Советский Союз, государство, в котором Таня родилась, развалился. Страна на всех парах неслась в неизведанное будущее. Цены, еще вчера бывшие одинаковыми во всех магазинах, в одночасье взлетели. И однажды утром Таня обнаружила, что денег, оставшихся у нее до конца месяца, не хватит даже на килограмммяса.

Таня кое-как перебивалась с гречки на перловку, ходила полуголодная и однажды, пытаясь затащить тяжеленную коляску по лестнице, едва не упала в голодный обморок.

– Ты чего, Соловьева, зенки залила уже с утра? – со смехом крикнула ей Нинка, соседка по общежитию, увидев, как Таня, пошатнувшись, тяжело привалилась к стене.

Проснувшаяся Ася заплакала в коляске. Таня из последних сил втолкнула коляску по ступенькам, вытащила Асю и, тихонько бормоча что-то успокоительное, прижала дочь к себе. Впервые ей стало по-настоящему страшно. Как жить дальше? Ведь от голода у нее может пропасть молоко, Асенька останется голодная. И теплый комбинезон ей на зиму нужен. Что же делать?

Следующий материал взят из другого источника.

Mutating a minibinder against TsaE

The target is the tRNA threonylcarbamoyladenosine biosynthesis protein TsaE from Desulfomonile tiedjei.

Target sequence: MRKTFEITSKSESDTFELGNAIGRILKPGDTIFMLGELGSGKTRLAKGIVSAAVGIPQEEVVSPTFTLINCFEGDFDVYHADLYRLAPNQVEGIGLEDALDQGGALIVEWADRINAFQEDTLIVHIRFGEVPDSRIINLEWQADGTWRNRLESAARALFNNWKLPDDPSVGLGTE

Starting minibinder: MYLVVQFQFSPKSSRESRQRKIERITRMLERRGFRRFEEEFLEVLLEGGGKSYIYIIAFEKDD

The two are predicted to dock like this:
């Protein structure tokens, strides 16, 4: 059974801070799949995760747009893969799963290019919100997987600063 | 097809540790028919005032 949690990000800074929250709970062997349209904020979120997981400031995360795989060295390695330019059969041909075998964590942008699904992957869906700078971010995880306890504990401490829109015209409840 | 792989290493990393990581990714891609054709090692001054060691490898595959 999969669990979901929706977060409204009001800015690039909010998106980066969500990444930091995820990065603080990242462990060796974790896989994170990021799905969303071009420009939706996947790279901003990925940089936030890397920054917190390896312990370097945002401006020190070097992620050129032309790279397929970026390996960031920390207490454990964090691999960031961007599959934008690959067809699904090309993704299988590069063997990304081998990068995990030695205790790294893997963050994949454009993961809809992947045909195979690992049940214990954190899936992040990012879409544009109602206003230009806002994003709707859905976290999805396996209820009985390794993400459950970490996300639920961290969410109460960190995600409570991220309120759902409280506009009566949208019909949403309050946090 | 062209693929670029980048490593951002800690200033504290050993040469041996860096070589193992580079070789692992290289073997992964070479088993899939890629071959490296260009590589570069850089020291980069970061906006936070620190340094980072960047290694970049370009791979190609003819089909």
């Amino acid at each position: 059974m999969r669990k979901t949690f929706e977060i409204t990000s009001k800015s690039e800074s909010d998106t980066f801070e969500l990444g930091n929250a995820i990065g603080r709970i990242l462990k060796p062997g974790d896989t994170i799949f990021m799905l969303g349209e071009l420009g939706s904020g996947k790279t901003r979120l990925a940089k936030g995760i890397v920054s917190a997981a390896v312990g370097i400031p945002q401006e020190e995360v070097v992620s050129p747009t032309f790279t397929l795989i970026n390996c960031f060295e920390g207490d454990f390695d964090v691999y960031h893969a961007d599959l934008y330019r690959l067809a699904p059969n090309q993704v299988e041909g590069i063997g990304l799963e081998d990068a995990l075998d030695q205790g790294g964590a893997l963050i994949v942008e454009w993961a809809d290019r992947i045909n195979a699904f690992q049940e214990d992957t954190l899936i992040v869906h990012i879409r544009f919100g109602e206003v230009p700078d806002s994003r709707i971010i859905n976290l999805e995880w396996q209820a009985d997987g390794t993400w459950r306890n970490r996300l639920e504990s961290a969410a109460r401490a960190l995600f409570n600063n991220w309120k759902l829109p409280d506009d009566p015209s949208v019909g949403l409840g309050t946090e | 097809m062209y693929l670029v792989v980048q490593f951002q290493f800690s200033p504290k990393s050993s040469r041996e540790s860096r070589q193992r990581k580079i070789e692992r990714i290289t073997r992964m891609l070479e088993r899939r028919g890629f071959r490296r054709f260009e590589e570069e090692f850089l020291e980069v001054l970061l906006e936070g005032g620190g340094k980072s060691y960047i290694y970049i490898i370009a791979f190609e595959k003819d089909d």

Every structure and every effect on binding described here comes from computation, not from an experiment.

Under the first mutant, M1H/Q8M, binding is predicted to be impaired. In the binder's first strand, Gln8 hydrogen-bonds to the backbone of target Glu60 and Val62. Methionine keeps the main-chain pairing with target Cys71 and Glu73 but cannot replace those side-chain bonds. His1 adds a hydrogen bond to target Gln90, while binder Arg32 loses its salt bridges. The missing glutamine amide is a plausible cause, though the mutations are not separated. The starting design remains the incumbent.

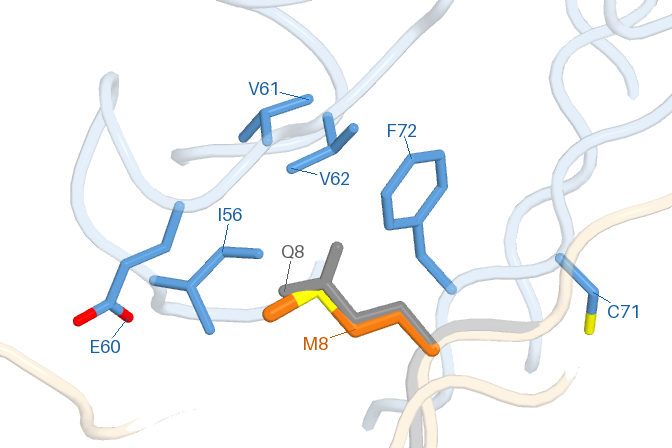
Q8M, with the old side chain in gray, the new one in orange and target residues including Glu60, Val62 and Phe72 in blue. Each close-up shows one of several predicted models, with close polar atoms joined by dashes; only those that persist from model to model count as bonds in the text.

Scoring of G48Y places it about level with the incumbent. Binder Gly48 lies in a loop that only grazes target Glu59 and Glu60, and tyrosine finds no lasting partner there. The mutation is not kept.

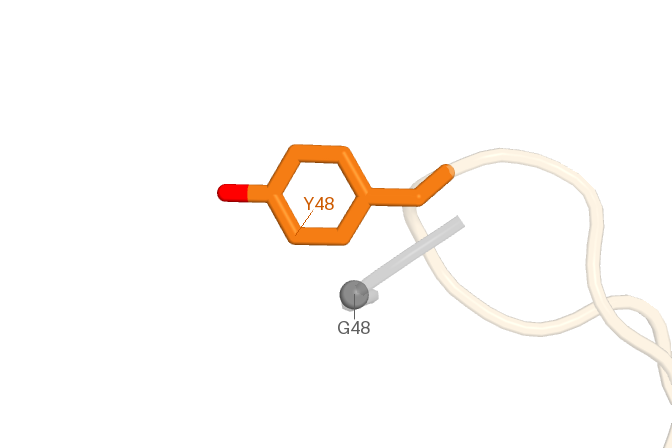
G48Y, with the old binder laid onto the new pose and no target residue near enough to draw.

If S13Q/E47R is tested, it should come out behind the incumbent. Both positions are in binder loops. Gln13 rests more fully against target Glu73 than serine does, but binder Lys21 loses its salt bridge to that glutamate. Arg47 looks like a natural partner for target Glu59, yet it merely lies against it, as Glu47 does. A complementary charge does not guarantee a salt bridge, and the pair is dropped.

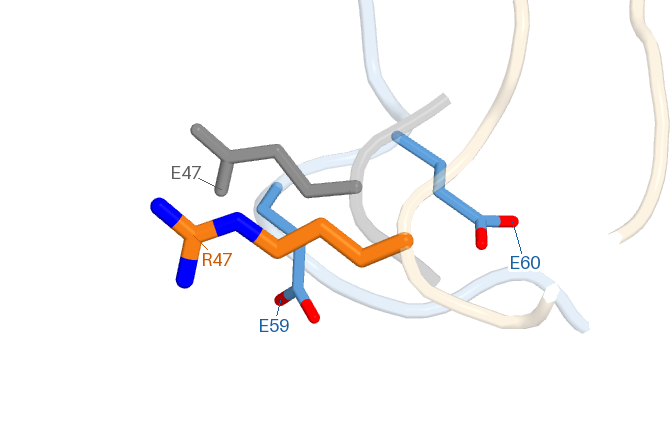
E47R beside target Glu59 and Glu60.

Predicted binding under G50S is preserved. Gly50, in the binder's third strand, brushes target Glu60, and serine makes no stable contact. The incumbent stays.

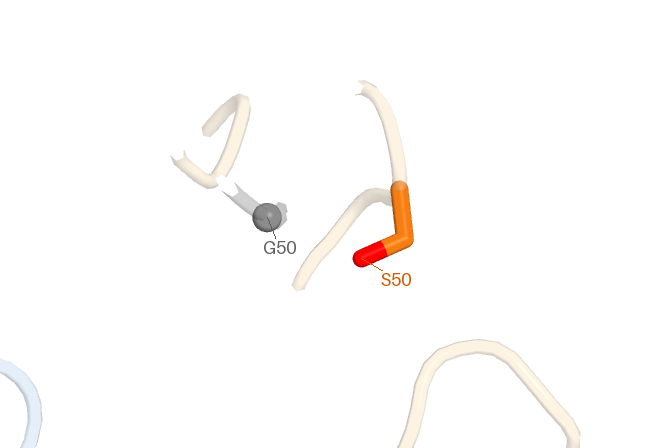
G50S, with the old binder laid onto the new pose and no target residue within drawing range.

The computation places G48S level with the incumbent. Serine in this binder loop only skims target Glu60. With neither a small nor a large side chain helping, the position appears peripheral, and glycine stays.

С комбинезоном снова помогла Ирка. Она же иногда подкармливала Таню, приносила то палку дорогой колбасы, то пачку пельменей. Таня пыталась отказываться, но Ирка только махала рукой.

– Ой, прекрати, гордая какая. Скоро с голоду сдохнешь от своей гордости. Ты лучше скажи, как, не надумала с кем-нибудь из жженовских друзей поближе познакомиться, а?

Таня лишь отрицательно качала головой. Но в душе все чаще поднималась вызывавшая гадливость мысль: а что, если им с Асенькой действительно будет грозить голодная смерть? А для того, чтобы ее спасти, ей всего лишь и нужно будет лечь в постель с кем-то из этих толстомордых бандюганов в малиновых пиджаках. Неужели она откажется? Неужели не пойдет на это ради счастья дочери? Но Таня гнала эти соображения. Должен, должен был быть какой-то другой выход.

Однажды Ирка, задумчиво глянув на Таню, сказала:

– Работать бы тебе пойти. Что там это пособие – слезы.